Highly able students – theories and implementation by Elisabet Mellroth – University of Karlstad, Sweden.
Highly able students are not necessary high achievers. The “worst” student in your classroom might be the most highly able. Maybe he or she is sleeping through all your lessons, maybe he or she always interrupt you and argue with you or the other students. He or she might risk to become a drop-out. You as a teacher are just as important for the highly able as you are for the students with the most severe learning difficulties. In this seminar, you will be presented theories on giftedness, what research mean those students need to be able to develop their knowledge, specifically high ability in mathematics is addressed. Thereafter we shift to the diverse classroom and present how and what Swedish teachers find possible to implement of those theories, some concrete cases will be given. We end up in talking about collaboration between teachers and task construction.”
Drumcondra Online Testing System (DOTS). Use of standardised tests of mathematics at the end of Second Year by Rachel Cunningham – Educational Research Centre, Drumcondra.

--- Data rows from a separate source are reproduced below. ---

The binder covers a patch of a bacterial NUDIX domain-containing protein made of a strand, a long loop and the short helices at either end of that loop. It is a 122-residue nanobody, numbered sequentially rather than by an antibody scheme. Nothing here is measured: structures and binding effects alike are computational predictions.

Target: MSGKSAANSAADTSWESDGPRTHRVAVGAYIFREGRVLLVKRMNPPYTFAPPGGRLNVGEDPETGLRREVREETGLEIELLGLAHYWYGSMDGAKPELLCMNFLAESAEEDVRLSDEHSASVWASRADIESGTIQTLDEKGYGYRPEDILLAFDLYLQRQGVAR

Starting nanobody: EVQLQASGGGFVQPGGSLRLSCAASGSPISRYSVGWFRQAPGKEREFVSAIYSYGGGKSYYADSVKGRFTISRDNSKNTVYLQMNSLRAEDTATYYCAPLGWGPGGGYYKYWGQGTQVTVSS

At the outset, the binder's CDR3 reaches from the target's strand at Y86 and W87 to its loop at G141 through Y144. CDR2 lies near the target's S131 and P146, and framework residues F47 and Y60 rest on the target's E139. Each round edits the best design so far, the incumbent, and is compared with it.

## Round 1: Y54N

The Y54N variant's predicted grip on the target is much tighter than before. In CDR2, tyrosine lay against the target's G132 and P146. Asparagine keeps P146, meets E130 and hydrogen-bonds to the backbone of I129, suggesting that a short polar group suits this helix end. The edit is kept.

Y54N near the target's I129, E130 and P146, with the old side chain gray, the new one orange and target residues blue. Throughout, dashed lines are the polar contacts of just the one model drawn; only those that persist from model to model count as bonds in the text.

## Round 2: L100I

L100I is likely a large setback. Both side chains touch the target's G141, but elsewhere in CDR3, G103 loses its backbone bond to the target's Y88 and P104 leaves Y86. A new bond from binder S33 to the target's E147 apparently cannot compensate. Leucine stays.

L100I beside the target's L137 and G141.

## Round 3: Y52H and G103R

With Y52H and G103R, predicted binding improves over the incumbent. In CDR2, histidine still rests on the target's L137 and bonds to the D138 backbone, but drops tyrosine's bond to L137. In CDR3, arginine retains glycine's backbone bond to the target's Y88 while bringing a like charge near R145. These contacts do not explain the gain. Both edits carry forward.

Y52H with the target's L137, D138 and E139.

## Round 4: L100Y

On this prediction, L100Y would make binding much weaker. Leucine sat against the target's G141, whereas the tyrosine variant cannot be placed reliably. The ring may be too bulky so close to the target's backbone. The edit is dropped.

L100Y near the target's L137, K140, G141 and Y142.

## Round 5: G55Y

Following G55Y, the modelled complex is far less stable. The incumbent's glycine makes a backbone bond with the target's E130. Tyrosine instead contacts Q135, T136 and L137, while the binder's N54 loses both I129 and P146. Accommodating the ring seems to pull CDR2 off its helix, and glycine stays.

Earlier this year, the Educational Research Centre launched its new online testing platform for schools. The Drumcondra Online Testing System (DOTS), is a cloud-based, fully integrated, secure system for the delivery of standardised tests to students in Ireland. Currently, there are three new standardised tests available to post-primary schools on the DOTS. This presentation will focus on the Drumcondra Post-Primary Mathematics Test (DPPT-Maths), which is a computer-based, curriculum-linked assessment for students at the end of Second Year. The test was standardised in 2016 among a large, representative sample of Second Years. Each test item is linked to a learning outcome in the Junior Certificate syllabus and is further categorised by strand and by cognitive process. Class reports and individual student reports are available to schools almost immediately after testing. The presentation will begin with an overview of the DOTS, including how the system can be accessed and used by schools. This will be followed by details of the main characteristics of the DPPT-Maths, including examples of real test items and the different types of reports available.

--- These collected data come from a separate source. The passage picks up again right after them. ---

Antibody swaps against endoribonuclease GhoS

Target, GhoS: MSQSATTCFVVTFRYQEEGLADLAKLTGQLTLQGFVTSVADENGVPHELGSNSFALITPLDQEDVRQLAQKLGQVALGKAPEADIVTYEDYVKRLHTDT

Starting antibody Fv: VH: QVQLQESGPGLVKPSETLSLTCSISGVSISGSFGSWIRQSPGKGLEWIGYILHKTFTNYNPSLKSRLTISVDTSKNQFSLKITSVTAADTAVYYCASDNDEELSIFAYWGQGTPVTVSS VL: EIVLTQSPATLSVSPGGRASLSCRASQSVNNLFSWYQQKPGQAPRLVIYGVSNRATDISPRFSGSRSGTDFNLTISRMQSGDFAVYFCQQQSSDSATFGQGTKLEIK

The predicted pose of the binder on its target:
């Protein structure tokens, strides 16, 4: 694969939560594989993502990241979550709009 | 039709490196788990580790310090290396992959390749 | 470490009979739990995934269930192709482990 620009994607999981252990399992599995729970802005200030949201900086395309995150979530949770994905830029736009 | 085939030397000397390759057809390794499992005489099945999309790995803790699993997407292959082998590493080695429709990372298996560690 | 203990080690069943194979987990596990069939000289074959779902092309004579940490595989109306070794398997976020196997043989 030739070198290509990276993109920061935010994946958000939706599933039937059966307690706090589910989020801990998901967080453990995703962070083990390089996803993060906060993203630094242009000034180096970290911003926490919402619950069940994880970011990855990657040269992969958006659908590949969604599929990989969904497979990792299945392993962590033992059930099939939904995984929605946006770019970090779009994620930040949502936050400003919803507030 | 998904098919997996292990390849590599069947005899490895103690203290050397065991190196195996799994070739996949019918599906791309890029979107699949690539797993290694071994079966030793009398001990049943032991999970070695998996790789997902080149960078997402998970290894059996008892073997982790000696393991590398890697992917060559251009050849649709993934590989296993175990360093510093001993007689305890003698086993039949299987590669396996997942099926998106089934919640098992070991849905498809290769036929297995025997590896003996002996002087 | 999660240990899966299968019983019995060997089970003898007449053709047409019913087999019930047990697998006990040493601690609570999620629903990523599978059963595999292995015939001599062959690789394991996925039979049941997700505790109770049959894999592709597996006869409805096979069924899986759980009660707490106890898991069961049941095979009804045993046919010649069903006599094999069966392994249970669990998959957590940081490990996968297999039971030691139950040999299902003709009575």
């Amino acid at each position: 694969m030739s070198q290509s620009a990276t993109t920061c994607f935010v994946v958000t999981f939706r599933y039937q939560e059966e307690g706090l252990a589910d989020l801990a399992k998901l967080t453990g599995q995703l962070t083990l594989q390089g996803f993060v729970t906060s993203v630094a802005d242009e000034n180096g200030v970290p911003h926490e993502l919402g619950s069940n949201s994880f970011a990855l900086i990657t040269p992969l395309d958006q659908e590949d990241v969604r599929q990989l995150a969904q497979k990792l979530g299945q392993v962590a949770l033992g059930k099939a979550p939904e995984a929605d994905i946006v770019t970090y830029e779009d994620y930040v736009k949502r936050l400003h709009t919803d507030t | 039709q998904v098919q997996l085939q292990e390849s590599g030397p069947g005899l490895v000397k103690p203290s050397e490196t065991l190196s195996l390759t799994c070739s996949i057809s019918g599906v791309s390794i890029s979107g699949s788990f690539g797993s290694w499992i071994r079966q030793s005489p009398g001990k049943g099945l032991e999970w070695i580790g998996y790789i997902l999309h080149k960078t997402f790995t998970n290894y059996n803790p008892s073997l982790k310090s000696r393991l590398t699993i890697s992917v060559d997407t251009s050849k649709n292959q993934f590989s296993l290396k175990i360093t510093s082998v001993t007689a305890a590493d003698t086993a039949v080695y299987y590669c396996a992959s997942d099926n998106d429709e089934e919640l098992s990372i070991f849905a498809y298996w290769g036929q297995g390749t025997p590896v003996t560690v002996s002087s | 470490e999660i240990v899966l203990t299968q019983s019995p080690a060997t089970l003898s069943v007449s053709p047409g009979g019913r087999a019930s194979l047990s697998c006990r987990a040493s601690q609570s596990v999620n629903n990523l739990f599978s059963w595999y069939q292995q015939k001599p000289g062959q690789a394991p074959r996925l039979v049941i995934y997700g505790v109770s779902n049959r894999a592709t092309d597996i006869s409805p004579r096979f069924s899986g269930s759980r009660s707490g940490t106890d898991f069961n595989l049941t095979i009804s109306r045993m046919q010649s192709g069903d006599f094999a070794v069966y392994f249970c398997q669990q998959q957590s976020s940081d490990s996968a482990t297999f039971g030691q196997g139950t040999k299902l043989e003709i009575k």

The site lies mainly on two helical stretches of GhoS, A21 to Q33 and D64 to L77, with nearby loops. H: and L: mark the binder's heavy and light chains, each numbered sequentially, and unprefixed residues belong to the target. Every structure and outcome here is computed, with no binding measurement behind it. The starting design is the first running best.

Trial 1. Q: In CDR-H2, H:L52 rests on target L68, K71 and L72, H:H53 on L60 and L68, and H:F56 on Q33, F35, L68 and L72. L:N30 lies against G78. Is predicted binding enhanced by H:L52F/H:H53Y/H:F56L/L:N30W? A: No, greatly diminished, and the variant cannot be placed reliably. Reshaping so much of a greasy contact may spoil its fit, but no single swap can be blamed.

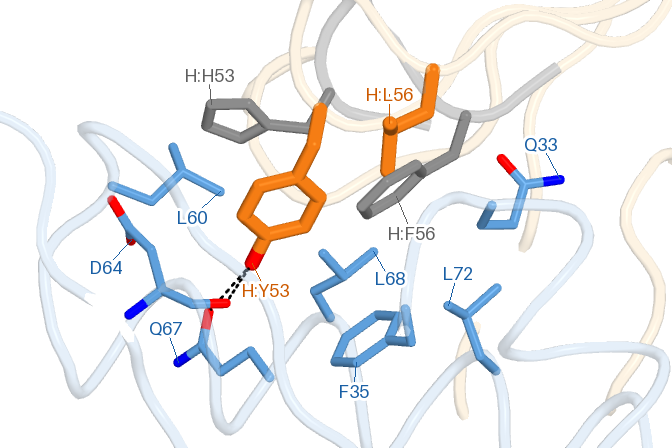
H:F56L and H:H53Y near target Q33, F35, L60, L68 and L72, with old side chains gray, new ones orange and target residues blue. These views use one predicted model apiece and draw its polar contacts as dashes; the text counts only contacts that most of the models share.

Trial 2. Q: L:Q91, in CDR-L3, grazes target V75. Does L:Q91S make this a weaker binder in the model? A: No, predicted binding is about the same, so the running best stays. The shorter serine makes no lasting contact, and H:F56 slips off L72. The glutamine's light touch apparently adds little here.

The problem with homework! by Majella Dempsey – Maynooth University.
Research tell us that homework in mathematics improves academic achievement. However, how do we design, implement and mark homework so we get the best from the experience for our learners? This workshop will explore how we develop homework tasks, how students work on the tasks and how we correct and respond to that work within a 40-minute class. It is not easy but it can be done!

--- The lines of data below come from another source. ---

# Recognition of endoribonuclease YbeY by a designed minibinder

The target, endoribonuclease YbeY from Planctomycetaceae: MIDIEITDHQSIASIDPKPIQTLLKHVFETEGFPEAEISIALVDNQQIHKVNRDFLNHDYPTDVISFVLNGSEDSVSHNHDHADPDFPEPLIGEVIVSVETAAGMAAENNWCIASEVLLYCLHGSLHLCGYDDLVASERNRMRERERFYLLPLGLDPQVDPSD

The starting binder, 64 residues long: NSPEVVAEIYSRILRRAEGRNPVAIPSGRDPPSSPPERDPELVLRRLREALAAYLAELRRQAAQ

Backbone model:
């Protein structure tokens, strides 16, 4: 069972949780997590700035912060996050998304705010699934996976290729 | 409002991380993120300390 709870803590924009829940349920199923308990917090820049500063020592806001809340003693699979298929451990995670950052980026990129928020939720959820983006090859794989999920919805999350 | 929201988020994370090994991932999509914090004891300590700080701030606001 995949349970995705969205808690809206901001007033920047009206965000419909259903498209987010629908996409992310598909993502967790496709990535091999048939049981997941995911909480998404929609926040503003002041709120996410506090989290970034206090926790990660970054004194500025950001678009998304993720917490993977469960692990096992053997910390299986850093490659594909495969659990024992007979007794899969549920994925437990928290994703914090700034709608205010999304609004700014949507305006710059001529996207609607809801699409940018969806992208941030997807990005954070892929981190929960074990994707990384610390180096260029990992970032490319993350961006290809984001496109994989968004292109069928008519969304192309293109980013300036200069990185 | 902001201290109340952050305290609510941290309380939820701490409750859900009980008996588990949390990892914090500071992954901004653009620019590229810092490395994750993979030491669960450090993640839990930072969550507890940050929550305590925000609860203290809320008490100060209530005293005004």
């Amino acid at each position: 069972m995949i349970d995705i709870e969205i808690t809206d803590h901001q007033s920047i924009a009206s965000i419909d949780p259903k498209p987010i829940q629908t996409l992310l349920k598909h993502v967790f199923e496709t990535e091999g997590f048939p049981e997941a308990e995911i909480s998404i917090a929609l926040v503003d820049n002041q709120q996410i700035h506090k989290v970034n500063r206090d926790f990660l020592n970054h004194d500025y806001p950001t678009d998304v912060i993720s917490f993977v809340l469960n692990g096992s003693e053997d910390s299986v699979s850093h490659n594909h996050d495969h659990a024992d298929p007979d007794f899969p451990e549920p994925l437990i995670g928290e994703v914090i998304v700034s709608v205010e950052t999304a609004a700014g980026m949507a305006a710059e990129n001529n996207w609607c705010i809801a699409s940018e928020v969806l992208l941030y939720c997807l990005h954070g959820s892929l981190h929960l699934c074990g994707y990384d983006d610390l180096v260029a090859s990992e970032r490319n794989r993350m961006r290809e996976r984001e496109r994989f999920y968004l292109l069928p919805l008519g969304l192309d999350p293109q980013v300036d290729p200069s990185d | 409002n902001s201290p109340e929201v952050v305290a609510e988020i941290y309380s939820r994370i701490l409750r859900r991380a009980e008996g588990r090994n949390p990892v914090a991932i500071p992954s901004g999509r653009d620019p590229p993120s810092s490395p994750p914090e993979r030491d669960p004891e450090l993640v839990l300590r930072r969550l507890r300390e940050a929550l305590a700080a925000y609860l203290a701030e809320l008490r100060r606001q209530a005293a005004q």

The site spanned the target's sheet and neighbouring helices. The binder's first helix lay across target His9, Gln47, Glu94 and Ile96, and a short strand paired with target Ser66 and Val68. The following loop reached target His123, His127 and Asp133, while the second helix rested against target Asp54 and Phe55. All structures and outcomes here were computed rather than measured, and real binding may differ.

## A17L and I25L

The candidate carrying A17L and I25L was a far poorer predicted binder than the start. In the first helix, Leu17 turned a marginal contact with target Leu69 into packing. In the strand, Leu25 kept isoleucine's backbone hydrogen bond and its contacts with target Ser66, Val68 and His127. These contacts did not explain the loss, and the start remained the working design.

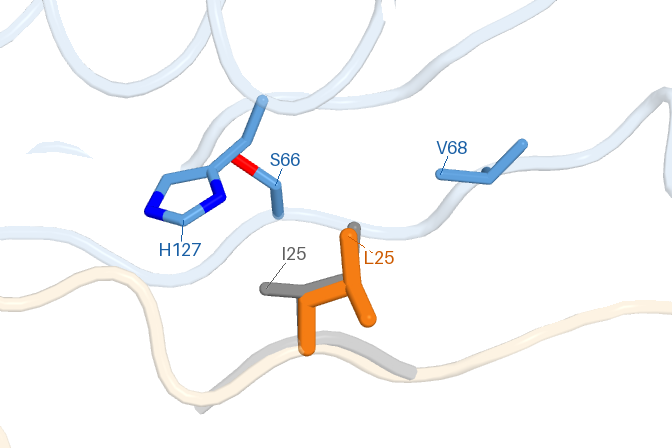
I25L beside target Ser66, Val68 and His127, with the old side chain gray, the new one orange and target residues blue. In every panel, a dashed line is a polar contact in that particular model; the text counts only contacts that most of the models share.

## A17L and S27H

Teacher wellbeing and self-care by Suzanne Graham – PDST
Craft it with Maths- Teaching Geometry through Art by Aoife Kelly – St. Killian’s Community School
This presentation explores the use of Art as a way of developing geometrical skills such as constructing angles, using geometrical tools, measuring and constructing shapes. By creating graphic art work, students develop understanding of theorems, angles, line and shape properties. They use maths as a problem-solving tool and look at patterns in 2D polygons. This series of lessons makes connections across areas of learning, provides students opportunities to learn maths outside of the textbook, while meeting multiple Junior Cert. and Leaving Cert. syllabus outcomes. The Key Skills of the Junior Cycle and a number of statements of learning are integrated and developed through this approach.